■ Aim of the task
Please transcribe the data that follows exactly, from its first line through the line that contains "The two are".

[Records excerpted from a collection]
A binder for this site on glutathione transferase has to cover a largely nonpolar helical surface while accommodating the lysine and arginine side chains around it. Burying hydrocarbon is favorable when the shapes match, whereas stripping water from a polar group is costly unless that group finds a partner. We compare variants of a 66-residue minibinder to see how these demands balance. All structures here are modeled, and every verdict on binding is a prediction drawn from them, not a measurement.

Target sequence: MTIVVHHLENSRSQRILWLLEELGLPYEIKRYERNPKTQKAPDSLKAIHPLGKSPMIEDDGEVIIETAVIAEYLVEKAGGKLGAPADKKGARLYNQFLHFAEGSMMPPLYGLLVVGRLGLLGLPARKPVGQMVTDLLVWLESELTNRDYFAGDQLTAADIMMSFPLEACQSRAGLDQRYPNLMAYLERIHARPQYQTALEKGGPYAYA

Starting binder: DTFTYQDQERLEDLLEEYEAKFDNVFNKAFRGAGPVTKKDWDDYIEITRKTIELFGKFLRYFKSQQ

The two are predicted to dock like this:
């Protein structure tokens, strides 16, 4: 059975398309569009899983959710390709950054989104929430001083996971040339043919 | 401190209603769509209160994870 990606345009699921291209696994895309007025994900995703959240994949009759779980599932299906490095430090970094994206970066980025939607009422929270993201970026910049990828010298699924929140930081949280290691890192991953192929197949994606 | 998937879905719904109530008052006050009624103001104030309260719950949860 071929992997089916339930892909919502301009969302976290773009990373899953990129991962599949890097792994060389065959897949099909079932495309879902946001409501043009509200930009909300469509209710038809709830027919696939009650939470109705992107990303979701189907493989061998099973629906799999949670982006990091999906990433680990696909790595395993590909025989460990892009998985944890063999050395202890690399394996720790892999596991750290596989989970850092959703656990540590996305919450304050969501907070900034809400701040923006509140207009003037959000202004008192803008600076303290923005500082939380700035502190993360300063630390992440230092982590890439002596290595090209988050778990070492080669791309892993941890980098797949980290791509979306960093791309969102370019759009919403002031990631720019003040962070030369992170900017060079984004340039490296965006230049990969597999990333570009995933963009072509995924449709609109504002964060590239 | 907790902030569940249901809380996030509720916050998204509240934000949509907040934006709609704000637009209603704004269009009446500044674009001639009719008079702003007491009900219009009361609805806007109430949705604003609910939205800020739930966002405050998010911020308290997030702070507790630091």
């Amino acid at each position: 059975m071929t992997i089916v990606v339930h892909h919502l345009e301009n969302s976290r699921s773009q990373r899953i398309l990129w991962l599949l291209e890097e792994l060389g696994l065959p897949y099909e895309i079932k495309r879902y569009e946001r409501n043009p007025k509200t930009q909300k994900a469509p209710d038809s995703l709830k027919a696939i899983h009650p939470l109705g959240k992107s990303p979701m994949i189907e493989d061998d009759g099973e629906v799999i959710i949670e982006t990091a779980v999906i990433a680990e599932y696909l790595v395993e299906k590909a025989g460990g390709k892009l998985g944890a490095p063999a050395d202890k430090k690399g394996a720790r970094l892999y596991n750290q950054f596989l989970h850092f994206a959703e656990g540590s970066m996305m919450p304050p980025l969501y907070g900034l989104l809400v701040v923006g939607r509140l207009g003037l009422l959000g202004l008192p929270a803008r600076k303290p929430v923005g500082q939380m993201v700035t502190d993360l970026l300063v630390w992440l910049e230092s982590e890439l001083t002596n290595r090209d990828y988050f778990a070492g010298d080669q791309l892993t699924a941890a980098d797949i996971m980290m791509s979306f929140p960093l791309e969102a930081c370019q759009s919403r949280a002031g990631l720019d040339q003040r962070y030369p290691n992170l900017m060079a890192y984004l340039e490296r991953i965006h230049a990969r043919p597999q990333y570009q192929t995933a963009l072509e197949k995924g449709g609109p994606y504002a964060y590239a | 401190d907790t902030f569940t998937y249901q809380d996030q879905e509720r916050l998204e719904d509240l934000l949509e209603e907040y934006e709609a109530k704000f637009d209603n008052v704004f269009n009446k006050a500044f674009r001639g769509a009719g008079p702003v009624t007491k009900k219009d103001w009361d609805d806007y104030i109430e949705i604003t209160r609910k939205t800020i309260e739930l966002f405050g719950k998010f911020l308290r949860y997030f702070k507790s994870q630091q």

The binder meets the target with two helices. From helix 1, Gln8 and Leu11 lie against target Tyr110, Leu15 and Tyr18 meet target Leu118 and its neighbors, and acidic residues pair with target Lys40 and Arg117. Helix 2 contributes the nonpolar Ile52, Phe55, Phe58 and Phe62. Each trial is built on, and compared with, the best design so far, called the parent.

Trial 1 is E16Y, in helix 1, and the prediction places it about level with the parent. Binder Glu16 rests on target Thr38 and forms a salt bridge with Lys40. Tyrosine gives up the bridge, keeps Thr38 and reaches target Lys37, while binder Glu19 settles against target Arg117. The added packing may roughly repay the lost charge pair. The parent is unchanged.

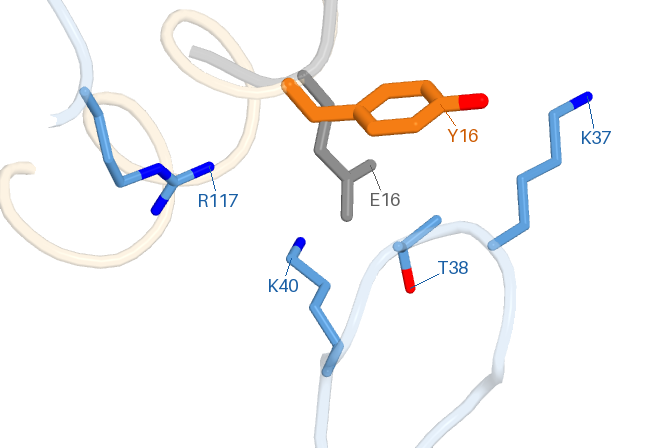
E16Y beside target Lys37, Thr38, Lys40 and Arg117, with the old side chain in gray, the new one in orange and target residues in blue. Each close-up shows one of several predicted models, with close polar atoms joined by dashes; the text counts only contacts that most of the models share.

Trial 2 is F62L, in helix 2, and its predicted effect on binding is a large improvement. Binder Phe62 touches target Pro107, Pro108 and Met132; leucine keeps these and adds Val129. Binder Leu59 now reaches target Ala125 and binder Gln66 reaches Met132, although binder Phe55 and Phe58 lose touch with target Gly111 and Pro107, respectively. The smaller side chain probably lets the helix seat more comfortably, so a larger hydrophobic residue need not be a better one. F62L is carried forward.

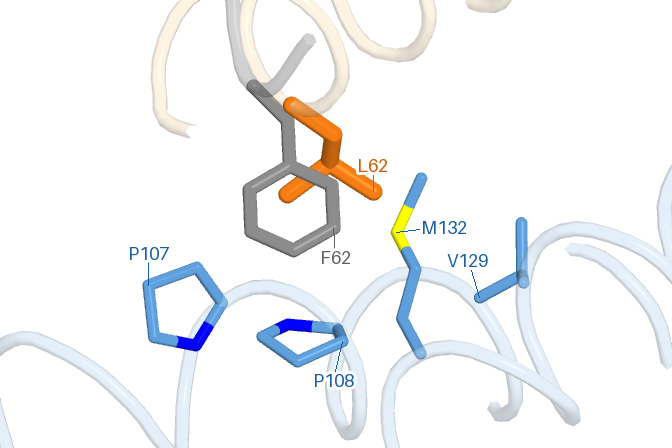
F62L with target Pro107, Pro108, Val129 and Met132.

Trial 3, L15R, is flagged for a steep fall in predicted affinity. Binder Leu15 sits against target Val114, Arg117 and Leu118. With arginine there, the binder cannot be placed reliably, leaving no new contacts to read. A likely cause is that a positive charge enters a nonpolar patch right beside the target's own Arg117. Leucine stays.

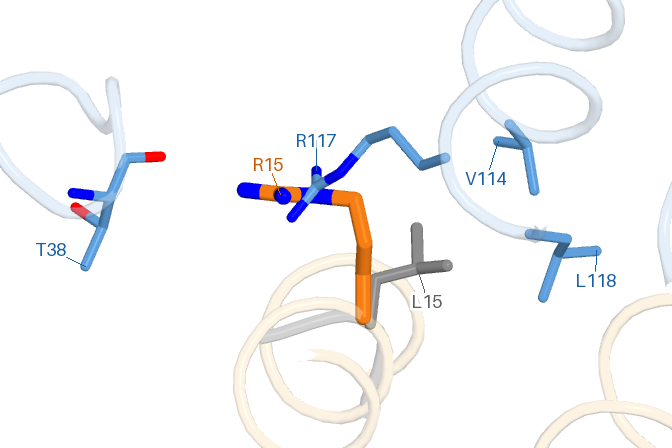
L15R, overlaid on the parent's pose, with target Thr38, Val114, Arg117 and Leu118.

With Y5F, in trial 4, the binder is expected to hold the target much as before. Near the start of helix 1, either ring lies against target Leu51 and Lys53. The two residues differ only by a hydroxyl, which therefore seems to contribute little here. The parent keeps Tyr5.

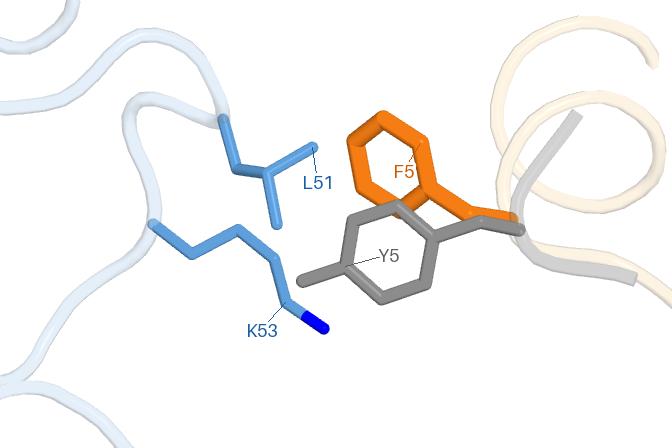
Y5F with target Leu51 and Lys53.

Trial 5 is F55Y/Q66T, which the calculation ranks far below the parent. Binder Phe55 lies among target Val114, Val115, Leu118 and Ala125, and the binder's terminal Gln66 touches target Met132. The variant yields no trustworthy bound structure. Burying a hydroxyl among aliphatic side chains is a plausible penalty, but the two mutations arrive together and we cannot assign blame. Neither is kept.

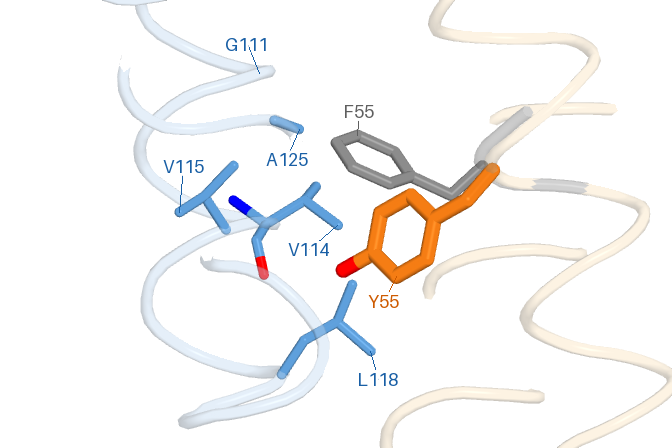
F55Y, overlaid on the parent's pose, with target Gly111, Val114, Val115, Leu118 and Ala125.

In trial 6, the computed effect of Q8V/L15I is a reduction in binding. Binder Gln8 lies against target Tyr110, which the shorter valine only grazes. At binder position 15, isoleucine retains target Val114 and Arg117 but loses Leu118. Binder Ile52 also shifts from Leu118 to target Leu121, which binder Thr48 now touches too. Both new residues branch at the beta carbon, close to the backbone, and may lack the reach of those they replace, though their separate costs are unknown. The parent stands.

■ Problem solution
A binder for this site on glutathione transferase has to cover a largely nonpolar helical surface while accommodating the lysine and arginine side chains around it. Burying hydrocarbon is favorable when the shapes match, whereas stripping water from a polar group is costly unless that group finds a partner. We compare variants of a 66-residue minibinder to see how these demands balance. All structures here are modeled, and every verdict on binding is a prediction drawn from them, not a measurement.

Target sequence: MTIVVHHLENSRSQRILWLLEELGLPYEIKRYERNPKTQKAPDSLKAIHPLGKSPMIEDDGEVIIETAVIAEYLVEKAGGKLGAPADKKGARLYNQFLHFAEGSMMPPLYGLLVVGRLGLLGLPARKPVGQMVTDLLVWLESELTNRDYFAGDQLTAADIMMSFPLEACQSRAGLDQRYPNLMAYLERIHARPQYQTALEKGGPYAYA

Starting binder: DTFTYQDQERLEDLLEEYEAKFDNVFNKAFRGAGPVTKKDWDDYIEITRKTIELFGKFLRYFKSQQ

The two are predicted to dock like this:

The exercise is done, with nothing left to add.